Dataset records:
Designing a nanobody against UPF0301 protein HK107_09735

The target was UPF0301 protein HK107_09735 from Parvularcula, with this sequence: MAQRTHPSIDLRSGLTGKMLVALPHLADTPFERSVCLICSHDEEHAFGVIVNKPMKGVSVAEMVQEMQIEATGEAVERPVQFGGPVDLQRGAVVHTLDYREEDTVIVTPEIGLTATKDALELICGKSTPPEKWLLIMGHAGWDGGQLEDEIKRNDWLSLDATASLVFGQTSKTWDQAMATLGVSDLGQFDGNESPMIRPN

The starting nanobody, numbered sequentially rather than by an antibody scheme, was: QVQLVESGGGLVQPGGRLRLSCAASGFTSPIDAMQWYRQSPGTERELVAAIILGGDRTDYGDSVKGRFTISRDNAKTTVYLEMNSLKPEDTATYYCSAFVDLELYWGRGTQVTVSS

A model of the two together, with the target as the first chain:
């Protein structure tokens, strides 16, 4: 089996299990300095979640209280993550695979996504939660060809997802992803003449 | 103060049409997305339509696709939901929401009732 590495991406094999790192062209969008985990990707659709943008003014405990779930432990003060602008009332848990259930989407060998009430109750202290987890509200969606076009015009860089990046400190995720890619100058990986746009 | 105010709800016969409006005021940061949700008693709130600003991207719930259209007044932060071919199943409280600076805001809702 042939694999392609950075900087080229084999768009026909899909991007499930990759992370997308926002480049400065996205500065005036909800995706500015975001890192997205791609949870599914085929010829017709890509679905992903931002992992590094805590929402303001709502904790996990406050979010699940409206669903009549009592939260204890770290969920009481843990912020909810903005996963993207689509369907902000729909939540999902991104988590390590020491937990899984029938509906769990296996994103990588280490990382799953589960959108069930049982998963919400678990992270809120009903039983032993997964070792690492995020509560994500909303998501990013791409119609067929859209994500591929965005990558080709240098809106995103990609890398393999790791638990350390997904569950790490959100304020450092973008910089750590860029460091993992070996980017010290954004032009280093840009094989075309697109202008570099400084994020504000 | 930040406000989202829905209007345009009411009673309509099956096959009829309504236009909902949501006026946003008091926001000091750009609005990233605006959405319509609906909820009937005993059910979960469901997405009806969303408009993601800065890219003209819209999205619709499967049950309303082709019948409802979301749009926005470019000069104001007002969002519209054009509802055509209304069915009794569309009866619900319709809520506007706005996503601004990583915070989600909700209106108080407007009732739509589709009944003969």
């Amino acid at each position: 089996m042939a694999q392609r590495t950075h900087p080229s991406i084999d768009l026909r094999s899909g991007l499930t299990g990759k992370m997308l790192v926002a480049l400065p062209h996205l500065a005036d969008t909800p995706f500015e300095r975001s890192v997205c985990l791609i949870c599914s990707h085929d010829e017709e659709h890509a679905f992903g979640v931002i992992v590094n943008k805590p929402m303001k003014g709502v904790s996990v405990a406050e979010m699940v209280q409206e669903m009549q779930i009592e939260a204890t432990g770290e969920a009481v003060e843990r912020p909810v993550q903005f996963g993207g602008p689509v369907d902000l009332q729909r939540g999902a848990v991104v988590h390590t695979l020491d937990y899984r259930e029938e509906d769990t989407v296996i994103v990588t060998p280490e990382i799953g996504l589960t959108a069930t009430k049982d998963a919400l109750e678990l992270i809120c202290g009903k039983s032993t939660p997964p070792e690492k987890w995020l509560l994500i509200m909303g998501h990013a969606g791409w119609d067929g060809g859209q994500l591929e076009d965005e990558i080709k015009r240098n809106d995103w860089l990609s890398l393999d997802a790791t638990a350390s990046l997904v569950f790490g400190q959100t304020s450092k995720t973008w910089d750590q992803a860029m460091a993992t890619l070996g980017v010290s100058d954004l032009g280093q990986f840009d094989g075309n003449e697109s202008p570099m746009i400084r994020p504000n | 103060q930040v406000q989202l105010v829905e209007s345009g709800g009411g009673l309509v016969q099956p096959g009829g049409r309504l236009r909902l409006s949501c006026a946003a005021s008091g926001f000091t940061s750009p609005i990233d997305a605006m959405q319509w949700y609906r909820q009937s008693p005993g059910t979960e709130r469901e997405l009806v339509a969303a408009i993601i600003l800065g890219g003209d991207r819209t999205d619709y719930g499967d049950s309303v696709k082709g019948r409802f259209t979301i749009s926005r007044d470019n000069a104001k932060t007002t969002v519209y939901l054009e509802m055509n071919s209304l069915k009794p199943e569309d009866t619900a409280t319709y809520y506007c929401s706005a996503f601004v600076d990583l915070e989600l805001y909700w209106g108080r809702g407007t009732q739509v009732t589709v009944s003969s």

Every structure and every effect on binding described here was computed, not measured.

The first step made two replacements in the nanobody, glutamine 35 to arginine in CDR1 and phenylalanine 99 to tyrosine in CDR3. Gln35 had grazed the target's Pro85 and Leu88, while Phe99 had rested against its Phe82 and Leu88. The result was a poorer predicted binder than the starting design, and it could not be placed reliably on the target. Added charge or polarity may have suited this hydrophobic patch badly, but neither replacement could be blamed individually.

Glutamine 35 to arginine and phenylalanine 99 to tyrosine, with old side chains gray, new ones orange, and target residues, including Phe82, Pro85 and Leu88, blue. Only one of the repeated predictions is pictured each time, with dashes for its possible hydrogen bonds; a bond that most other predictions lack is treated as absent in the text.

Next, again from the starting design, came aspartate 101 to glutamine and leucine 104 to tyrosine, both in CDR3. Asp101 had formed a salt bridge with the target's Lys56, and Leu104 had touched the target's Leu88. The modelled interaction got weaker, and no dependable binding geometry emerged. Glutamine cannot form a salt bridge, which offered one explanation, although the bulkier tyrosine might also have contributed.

** Description of the task **
In full and word for word, reproduce the data above.

** Answer to the exercise **
Designing a nanobody against UPF0301 protein HK107_09735

The target was UPF0301 protein HK107_09735 from Parvularcula, with this sequence: MAQRTHPSIDLRSGLTGKMLVALPHLADTPFERSVCLICSHDEEHAFGVIVNKPMKGVSVAEMVQEMQIEATGEAVERPVQFGGPVDLQRGAVVHTLDYREEDTVIVTPEIGLTATKDALELICGKSTPPEKWLLIMGHAGWDGGQLEDEIKRNDWLSLDATASLVFGQTSKTWDQAMATLGVSDLGQFDGNESPMIRPN

The starting nanobody, numbered sequentially rather than by an antibody scheme, was: QVQLVESGGGLVQPGGRLRLSCAASGFTSPIDAMQWYRQSPGTERELVAAIILGGDRTDYGDSVKGRFTISRDNAKTTVYLEMNSLKPEDTATYYCSAFVDLELYWGRGTQVTVSS

A model of the two together, with the target as the first chain:
């Protein structure tokens, strides 16, 4: 089996299990300095979640209280993550695979996504939660060809997802992803003449 | 103060049409997305339509696709939901929401009732 590495991406094999790192062209969008985990990707659709943008003014405990779930432990003060602008009332848990259930989407060998009430109750202290987890509200969606076009015009860089990046400190995720890619100058990986746009 | 105010709800016969409006005021940061949700008693709130600003991207719930259209007044932060071919199943409280600076805001809702 042939694999392609950075900087080229084999768009026909899909991007499930990759992370997308926002480049400065996205500065005036909800995706500015975001890192997205791609949870599914085929010829017709890509679905992903931002992992590094805590929402303001709502904790996990406050979010699940409206669903009549009592939260204890770290969920009481843990912020909810903005996963993207689509369907902000729909939540999902991104988590390590020491937990899984029938509906769990296996994103990588280490990382799953589960959108069930049982998963919400678990992270809120009903039983032993997964070792690492995020509560994500909303998501990013791409119609067929859209994500591929965005990558080709240098809106995103990609890398393999790791638990350390997904569950790490959100304020450092973008910089750590860029460091993992070996980017010290954004032009280093840009094989075309697109202008570099400084994020504000 | 930040406000989202829905209007345009009411009673309509099956096959009829309504236009909902949501006026946003008091926001000091750009609005990233605006959405319509609906909820009937005993059910979960469901997405009806969303408009993601800065890219003209819209999205619709499967049950309303082709019948409802979301749009926005470019000069104001007002969002519209054009509802055509209304069915009794569309009866619900319709809520506007706005996503601004990583915070989600909700209106108080407007009732739509589709009944003969």
């Amino acid at each position: 089996m042939a694999q392609r590495t950075h900087p080229s991406i084999d768009l026909r094999s899909g991007l499930t299990g990759k992370m997308l790192v926002a480049l400065p062209h996205l500065a005036d969008t909800p995706f500015e300095r975001s890192v997205c985990l791609i949870c599914s990707h085929d010829e017709e659709h890509a679905f992903g979640v931002i992992v590094n943008k805590p929402m303001k003014g709502v904790s996990v405990a406050e979010m699940v209280q409206e669903m009549q779930i009592e939260a204890t432990g770290e969920a009481v003060e843990r912020p909810v993550q903005f996963g993207g602008p689509v369907d902000l009332q729909r939540g999902a848990v991104v988590h390590t695979l020491d937990y899984r259930e029938e509906d769990t989407v296996i994103v990588t060998p280490e990382i799953g996504l589960t959108a069930t009430k049982d998963a919400l109750e678990l992270i809120c202290g009903k039983s032993t939660p997964p070792e690492k987890w995020l509560l994500i509200m909303g998501h990013a969606g791409w119609d067929g060809g859209q994500l591929e076009d965005e990558i080709k015009r240098n809106d995103w860089l990609s890398l393999d997802a790791t638990a350390s990046l997904v569950f790490g400190q959100t304020s450092k995720t973008w910089d750590q992803a860029m460091a993992t890619l070996g980017v010290s100058d954004l032009g280093q990986f840009d094989g075309n003449e697109s202008p570099m746009i400084r994020p504000n | 103060q930040v406000q989202l105010v829905e209007s345009g709800g009411g009673l309509v016969q099956p096959g009829g049409r309504l236009r909902l409006s949501c006026a946003a005021s008091g926001f000091t940061s750009p609005i990233d997305a605006m959405q319509w949700y609906r909820q009937s008693p005993g059910t979960e709130r469901e997405l009806v339509a969303a408009i993601i600003l800065g890219g003209d991207r819209t999205d619709y719930g499967d049950s309303v696709k082709g019948r409802f259209t979301i749009s926005r007044d470019n000069a104001k932060t007002t969002v519209y939901l054009e509802m055509n071919s209304l069915k009794p199943e569309d009866t619900a409280t319709y809520y506007c929401s706005a996503f601004v600076d990583l915070e989600l805001y909700w209106g108080r809702g407007t009732q739509v009732t589709v009944s003969s």

Every structure and every effect on binding described here was computed, not measured.

The first step made two replacements in the nanobody, glutamine 35 to arginine in CDR1 and phenylalanine 99 to tyrosine in CDR3. Gln35 had grazed the target's Pro85 and Leu88, while Phe99 had rested against its Phe82 and Leu88. The result was a poorer predicted binder than the starting design, and it could not be placed reliably on the target. Added charge or polarity may have suited this hydrophobic patch badly, but neither replacement could be blamed individually.

Glutamine 35 to arginine and phenylalanine 99 to tyrosine, with old side chains gray, new ones orange, and target residues, including Phe82, Pro85 and Leu88, blue. Only one of the repeated predictions is pictured each time, with dashes for its possible hydrogen bonds; a bond that most other predictions lack is treated as absent in the text.

Next, again from the starting design, came aspartate 101 to glutamine and leucine 104 to tyrosine, both in CDR3. Asp101 had formed a salt bridge with the target's Lys56, and Leu104 had touched the target's Leu88. The modelled interaction got weaker, and no dependable binding geometry emerged. Glutamine cannot form a salt bridge, which offered one explanation, although the bulkier tyrosine might also have contributed.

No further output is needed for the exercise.